Strains, sprains and needle sticks are among the most common non-fatal injuries associated with nursing, and research suggests that newly licensed nurses are at greater risk for these injuries than their more experienced counterparts.
A new study conducted by RN Work Project, and published in the International Journal of Nursing Studies, finds that the higher risk is associated with working longer hours and higher than average workloads. Amy Witkoski Stimpfel, PhD, RN, assistant professor at the College of Nursing, New York University, led the research team. The RN Work Project is funded by the Robert Wood Johnson Foundation.
Nurses who provide direct care frequently lift, turn, and transfer patients. They also inject medications and insert intravenous lines. These activities can result in muscle strains and sprains and inadvertent needle sticks.

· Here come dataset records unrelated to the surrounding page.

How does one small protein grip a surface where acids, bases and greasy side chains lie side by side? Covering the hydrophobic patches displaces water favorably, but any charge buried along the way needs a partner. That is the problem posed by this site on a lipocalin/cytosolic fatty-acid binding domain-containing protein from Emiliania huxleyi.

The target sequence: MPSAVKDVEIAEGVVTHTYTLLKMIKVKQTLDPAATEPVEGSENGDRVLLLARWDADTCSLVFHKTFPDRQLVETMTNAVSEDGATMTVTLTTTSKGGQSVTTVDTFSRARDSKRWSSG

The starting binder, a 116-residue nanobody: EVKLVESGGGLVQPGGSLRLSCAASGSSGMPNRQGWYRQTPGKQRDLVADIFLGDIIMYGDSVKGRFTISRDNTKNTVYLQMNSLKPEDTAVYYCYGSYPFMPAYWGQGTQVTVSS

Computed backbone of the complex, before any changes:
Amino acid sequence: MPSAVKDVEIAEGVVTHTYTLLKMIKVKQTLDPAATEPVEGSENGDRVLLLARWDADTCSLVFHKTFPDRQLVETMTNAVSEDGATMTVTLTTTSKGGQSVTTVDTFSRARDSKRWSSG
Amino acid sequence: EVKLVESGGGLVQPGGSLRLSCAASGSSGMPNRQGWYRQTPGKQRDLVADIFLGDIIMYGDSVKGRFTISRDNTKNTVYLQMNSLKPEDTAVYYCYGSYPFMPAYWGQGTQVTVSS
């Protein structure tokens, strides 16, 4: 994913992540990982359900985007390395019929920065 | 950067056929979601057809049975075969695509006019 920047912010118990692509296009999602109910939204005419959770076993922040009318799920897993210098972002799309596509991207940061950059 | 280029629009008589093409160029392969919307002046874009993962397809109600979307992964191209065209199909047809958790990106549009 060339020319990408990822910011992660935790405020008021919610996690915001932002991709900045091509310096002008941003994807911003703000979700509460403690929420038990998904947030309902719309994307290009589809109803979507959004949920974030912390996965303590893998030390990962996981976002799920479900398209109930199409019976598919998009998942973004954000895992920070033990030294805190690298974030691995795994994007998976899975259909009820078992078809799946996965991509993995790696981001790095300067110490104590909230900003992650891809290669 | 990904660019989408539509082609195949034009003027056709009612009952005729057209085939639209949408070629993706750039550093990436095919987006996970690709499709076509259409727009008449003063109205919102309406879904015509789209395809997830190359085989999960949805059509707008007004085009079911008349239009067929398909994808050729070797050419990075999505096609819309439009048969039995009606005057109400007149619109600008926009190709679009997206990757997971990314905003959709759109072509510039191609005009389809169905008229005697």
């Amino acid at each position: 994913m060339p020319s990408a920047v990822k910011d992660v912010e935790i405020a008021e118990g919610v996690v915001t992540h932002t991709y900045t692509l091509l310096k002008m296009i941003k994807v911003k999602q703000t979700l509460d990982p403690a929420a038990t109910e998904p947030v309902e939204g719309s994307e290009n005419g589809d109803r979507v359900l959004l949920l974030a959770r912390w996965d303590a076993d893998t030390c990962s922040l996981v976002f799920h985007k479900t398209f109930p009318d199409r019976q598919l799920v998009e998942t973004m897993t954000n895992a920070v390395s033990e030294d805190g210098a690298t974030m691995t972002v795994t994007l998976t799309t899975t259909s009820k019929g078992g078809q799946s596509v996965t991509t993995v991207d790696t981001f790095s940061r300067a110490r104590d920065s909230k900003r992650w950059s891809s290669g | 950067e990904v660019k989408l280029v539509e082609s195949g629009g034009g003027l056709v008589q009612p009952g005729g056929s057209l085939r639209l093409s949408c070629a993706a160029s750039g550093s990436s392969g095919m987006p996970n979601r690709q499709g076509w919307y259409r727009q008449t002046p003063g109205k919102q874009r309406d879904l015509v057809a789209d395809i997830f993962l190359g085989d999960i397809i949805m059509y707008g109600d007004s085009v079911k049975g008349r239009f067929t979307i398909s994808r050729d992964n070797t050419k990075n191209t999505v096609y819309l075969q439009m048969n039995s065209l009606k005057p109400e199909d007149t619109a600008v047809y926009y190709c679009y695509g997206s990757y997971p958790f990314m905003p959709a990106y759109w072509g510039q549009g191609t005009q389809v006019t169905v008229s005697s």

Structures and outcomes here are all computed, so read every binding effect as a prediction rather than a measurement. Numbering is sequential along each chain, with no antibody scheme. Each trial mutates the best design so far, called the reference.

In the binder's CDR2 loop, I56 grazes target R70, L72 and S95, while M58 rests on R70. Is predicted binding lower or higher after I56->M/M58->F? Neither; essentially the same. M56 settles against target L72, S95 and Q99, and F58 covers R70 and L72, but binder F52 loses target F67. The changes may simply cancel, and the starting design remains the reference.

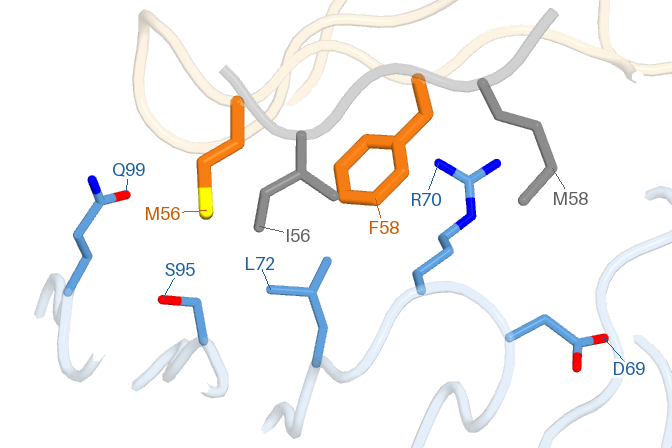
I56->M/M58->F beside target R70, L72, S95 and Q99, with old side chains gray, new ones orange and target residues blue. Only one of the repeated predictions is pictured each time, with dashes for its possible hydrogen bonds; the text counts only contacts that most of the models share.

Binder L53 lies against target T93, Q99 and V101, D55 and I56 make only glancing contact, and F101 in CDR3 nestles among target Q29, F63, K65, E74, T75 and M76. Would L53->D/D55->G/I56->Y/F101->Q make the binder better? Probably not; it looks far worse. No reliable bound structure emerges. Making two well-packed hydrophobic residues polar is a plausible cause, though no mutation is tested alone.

Despite national policy changes, new hospital regulations, and improvements in health care technology, these two types of injuries persist among health care workers, particularly those with fewer than five years of experience.
The RN Work Project research team found that nurses who worked nights and weekly overtime of eight hours or more reported needle stick injuries and strains and sprains more often than nurses who do not.
Needle-stick injuries were also more common among nurses who were younger than 30, had a higher than average workload, and lower than average autonomy (in this case, defined as the ability to work independently of others). Strains and sprains were more common among nurses who worked the night shift, had a higher-than-average workload, and were in poor health. Nurses working in geographical areas with more job opportunities for nurses than average also had a higher risk of muscle strains and sprains.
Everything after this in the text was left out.